- **THE PROBLEM**
In the records below, find each line containing the word "zinc" and copy it.

- **EXCERPTED DATA**
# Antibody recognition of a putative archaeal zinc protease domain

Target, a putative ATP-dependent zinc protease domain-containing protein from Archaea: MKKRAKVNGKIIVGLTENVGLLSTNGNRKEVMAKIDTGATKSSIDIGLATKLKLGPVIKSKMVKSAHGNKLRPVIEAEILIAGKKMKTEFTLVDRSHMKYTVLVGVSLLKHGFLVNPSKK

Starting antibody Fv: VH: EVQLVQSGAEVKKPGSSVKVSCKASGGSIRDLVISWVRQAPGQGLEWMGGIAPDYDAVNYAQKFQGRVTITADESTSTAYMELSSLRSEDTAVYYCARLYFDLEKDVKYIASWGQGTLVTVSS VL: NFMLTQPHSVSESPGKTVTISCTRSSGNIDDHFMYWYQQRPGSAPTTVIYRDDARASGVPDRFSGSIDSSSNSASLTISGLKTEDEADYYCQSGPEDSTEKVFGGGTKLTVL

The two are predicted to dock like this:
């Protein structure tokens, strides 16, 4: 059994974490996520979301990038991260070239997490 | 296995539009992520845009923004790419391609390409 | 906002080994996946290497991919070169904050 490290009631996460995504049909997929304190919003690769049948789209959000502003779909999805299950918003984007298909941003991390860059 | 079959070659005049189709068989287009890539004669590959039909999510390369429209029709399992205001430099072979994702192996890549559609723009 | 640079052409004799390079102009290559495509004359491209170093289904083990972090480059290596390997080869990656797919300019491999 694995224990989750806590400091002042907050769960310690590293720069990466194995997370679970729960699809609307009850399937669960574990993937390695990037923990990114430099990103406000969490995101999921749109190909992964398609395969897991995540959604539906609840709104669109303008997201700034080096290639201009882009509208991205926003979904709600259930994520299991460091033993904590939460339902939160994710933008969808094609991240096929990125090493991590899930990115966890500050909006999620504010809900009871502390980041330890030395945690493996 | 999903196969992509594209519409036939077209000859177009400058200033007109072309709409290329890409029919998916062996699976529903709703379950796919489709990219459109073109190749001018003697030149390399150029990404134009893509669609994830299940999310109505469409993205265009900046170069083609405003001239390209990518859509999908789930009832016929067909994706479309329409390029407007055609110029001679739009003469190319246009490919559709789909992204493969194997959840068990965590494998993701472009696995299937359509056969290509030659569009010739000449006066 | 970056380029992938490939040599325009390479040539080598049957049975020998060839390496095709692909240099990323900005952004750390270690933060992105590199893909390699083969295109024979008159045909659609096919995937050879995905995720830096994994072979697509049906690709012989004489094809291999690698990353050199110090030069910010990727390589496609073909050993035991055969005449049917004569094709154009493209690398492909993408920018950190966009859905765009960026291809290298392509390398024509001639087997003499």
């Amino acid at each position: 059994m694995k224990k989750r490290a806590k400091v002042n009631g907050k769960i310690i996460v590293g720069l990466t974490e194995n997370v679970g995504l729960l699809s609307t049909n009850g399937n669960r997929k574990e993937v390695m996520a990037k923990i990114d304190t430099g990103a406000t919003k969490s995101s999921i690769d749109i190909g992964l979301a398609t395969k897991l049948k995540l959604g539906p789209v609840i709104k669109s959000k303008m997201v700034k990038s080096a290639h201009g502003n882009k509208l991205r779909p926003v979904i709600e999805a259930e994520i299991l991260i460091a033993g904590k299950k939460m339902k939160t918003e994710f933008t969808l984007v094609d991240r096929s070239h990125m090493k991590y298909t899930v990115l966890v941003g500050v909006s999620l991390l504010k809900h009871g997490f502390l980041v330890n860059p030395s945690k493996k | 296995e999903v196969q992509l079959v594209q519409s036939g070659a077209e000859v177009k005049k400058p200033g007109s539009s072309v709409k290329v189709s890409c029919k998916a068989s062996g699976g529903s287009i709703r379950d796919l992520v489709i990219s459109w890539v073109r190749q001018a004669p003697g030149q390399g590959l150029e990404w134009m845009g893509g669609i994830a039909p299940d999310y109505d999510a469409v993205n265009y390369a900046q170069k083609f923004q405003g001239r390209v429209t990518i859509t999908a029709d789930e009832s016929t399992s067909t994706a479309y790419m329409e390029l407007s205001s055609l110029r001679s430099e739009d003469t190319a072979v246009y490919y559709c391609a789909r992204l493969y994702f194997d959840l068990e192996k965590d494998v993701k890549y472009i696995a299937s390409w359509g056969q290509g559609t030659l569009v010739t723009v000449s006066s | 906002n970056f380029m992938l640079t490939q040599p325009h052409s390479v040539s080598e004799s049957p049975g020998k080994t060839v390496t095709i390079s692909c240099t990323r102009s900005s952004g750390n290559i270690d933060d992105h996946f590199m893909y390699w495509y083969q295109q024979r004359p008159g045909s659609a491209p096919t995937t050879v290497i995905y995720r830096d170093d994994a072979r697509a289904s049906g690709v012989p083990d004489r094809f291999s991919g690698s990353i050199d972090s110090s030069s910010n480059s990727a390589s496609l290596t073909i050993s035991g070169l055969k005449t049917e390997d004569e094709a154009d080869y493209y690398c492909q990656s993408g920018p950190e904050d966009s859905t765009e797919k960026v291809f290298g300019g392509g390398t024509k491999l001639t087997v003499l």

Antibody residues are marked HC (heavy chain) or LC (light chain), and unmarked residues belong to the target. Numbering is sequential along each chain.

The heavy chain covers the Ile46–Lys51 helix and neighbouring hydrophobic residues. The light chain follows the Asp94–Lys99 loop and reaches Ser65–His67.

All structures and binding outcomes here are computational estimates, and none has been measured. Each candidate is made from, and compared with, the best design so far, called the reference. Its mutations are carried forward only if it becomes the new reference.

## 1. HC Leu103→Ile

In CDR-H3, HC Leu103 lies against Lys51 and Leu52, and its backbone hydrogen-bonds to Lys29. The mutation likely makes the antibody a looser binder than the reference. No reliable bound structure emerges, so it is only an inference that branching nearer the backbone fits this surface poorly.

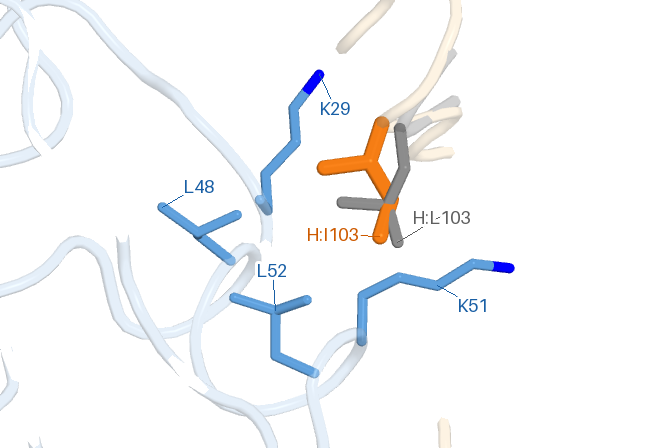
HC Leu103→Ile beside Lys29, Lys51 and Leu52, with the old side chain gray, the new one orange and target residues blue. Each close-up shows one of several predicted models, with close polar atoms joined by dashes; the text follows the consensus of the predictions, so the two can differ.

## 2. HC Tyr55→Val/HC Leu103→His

- **RESPONSE**
# Antibody recognition of a putative archaeal zinc protease domain
Target, a putative ATP-dependent zinc protease domain-containing protein from Archaea: MKKRAKVNGKIIVGLTENVGLLSTNGNRKEVMAKIDTGATKSSIDIGLATKLKLGPVIKSKMVKSAHGNKLRPVIEAEILIAGKKMKTEFTLVDRSHMKYTVLVGVSLLKHGFLVNPSKK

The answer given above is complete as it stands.